3.  Modern brain science throws light on male-female differences.  After many centuries of patriarchal oppression of women –  and, it now appears,  the excessive claims of some feminist movements  we seem to be heading towards some sort of balance.  Men and women differ profoundly  in how they go about procreation.  Men have the physical ability to father maybe thousands of children,  and it may take a man only a few minutes to do what it takes.   But men then have no absolute assurance  that a particular child is genetically their own.  A woman, on the other hand, has a very limited supply of eggs. Every successful fertilisation of one of these eggs requires 9 months of pregnancy to produce a child, birth is hazardous and painful, and then there is still a long commitment to feeding and nurturing the very dependent infant.

Intimately linked with these differences in what is involved in reproduction, are differences in body structure,   hormone outputs,   sexual urges and emotions.  So there are very significant differences not only between our legs, but also in the physical brain and the psychology of men and women  –  differences which again have been being shaped  for maybe a million years.

And in just the last 60 years, our culture has started exploring the implications  of uncoupling sexual activity from procreation.  Little wonder there have been some stresses and strains for individuals,  for societies, for moral standards  – and of course,  quite a few human casualties.

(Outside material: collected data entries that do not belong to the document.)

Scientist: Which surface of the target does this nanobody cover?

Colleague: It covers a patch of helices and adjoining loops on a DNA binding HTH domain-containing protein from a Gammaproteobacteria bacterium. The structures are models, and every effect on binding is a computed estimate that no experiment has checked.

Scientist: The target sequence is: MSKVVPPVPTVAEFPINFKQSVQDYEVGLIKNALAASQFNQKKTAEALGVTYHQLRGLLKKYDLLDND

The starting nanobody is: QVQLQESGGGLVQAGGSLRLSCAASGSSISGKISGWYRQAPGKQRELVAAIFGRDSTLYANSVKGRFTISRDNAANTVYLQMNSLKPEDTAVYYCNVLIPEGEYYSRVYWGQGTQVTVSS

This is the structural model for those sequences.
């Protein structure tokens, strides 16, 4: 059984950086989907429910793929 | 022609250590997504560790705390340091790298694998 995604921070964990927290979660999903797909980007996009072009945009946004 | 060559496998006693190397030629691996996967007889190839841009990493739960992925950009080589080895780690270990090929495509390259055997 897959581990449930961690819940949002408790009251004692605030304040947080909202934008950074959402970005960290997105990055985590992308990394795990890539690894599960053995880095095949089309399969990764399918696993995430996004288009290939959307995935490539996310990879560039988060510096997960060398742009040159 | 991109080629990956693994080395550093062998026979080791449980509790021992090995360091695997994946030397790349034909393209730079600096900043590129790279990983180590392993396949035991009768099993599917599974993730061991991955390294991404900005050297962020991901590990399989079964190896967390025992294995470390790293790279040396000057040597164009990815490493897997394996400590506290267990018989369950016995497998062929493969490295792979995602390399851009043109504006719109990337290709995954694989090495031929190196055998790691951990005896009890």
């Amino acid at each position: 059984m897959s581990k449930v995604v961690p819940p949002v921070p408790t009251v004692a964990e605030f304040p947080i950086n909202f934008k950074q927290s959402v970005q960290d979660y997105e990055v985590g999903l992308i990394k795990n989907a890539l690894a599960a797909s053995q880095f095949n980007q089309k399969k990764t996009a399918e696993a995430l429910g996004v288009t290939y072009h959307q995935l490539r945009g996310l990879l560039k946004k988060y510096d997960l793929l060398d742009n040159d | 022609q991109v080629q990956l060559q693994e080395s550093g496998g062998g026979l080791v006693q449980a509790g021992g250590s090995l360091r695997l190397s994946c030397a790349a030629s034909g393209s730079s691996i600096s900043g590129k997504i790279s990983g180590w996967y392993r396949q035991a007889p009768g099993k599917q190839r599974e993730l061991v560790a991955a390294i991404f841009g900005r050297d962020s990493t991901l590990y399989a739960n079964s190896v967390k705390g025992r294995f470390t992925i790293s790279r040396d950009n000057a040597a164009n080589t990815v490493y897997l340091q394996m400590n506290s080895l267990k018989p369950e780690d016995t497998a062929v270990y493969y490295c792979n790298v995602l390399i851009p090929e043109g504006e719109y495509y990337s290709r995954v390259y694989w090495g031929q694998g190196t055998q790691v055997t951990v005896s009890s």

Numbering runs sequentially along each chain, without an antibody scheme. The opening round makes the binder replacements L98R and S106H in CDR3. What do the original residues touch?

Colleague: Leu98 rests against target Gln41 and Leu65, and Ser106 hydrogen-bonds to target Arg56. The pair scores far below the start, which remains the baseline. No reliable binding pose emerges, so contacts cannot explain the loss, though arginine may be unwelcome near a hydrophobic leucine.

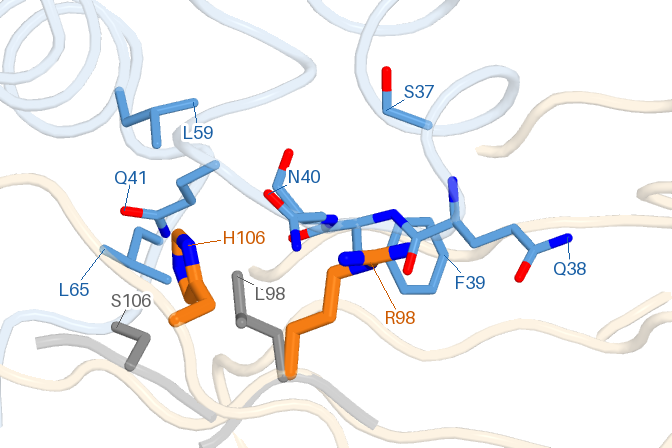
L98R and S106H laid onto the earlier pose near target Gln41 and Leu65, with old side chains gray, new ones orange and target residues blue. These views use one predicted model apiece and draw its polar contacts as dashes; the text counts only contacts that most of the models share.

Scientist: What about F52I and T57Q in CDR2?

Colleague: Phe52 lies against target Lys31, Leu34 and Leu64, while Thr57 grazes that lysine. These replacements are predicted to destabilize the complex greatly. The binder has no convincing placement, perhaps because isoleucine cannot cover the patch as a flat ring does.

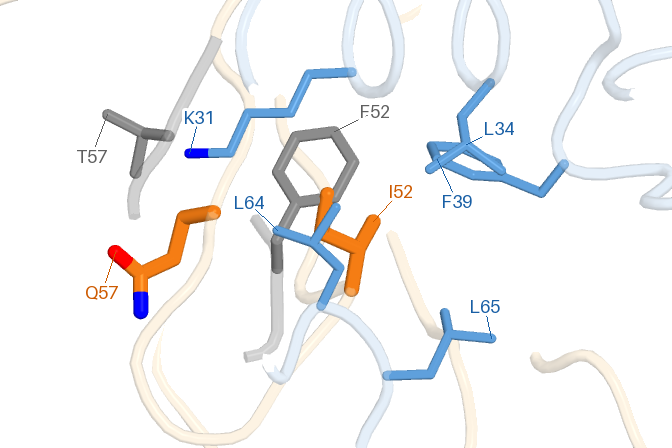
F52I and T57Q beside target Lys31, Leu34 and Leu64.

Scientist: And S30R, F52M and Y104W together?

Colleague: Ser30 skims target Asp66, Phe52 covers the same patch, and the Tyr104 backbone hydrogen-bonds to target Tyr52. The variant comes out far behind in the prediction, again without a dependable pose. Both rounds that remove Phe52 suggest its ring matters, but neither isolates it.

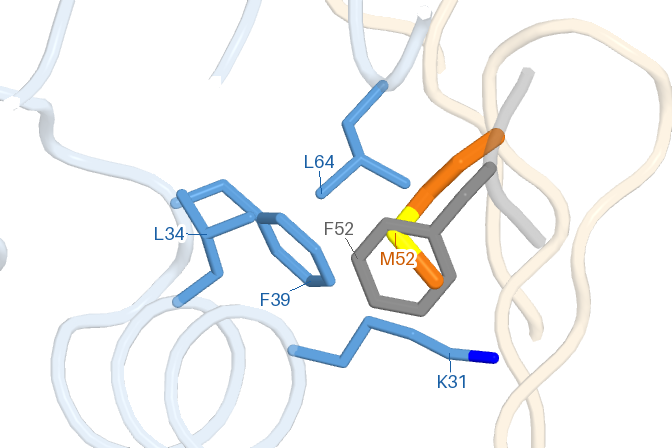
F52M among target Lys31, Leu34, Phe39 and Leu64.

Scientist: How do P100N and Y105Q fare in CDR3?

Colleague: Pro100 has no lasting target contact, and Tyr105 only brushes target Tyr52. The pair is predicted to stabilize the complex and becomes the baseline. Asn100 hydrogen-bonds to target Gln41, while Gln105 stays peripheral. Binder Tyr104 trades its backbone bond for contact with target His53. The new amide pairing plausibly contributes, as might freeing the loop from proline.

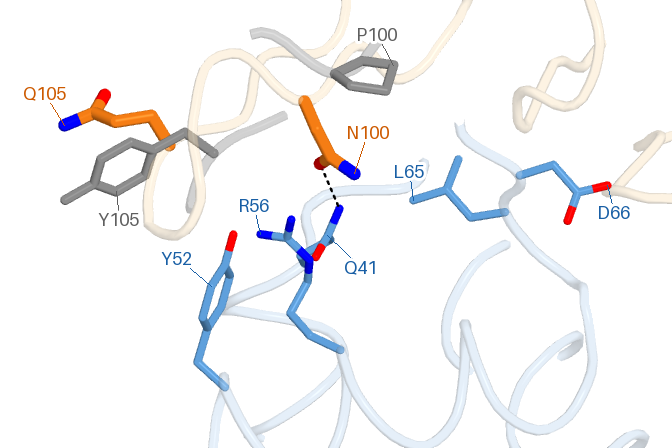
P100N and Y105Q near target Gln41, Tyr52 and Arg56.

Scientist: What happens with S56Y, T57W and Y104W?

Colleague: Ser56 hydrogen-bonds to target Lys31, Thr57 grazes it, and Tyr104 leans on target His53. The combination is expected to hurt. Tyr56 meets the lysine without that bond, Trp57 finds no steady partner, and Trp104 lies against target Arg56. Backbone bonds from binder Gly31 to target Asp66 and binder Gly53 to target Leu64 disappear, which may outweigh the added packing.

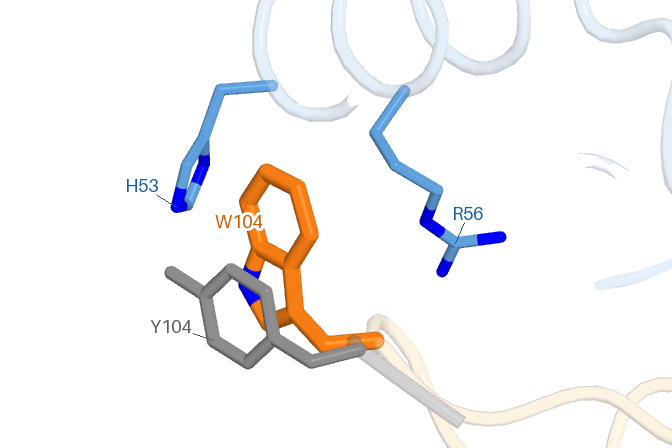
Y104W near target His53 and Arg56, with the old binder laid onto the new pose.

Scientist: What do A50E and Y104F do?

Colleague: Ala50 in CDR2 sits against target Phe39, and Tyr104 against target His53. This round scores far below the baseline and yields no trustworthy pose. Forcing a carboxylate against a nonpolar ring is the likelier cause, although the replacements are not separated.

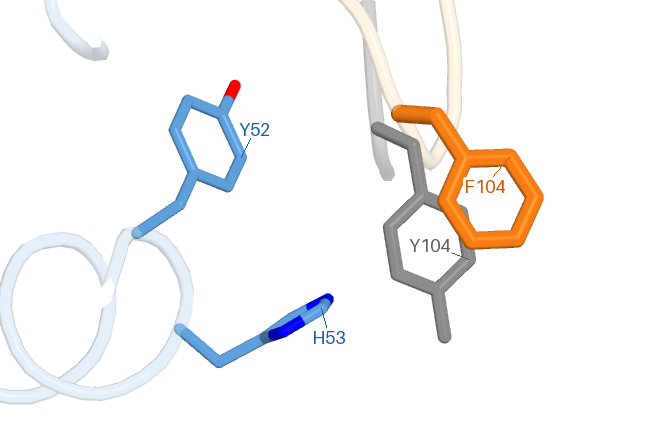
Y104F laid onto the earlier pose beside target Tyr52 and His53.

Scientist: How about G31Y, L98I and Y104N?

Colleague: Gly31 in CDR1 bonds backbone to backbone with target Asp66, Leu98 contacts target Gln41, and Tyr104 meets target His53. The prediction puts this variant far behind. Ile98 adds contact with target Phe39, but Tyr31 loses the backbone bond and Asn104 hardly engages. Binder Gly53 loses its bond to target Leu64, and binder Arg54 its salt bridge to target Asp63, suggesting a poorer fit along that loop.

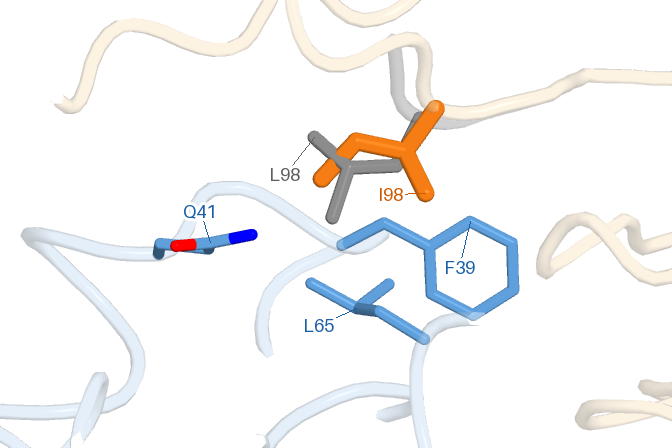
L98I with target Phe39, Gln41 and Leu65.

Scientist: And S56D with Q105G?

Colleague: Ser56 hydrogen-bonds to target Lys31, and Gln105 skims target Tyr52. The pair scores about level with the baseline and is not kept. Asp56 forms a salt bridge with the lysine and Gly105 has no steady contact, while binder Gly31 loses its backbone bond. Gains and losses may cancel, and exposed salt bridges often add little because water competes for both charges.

4.  The last area I want to mention, on which modern knowledge of the brain throws light, is that all higher primates  – including of course us humans – have developed what we might paradoxically call  “gut instincts” about when we can trust our fellows,  and when they are trying to deceive us.   Evolutionary psychology has made us more consciously aware of this  – aware of how,   along with sometimes trying to deceive, and being on guard against being deceived, we have become very efficient at deceiving ourselves.   This means  that we do not always know accurately what we are feeling,  or what motives are really driving us.

And this ability we have, to pull the wool over our own eyes,  combines with the problem of parts of the brain that were shaped a million years ago having difficulty coping with modern life  — so that self-knowledge  – our understanding what is really going on inside our heads  – can become very, very difficult.

I started this second section by quoting St Paul – who became the primary source of all the Church’s teaching  about  the in-built and inescapable tendency of all humans, to sin.  From this, a belief in the necessity of deliverance from sin and guilt became the foundation  –  and almost the reason for existence   –  of the Western Christian Church.    But Michael Dowd is arguing that our modern knowledge of what it means to be human, of how we came to be the way we are – and in particular our knowledge of how our human brains have evolved, offers us a radically different,   and much more accurate  foundation  on which to build religious faith and live a religious life.  In particular,  it raises sharp questions about the whole idea of sin.

So – do you think Michael Dowd is basically right  – that this modern knowledge is a superior basis  for religion to the old ideas such as we find in St Paul and other parts of the Bible ??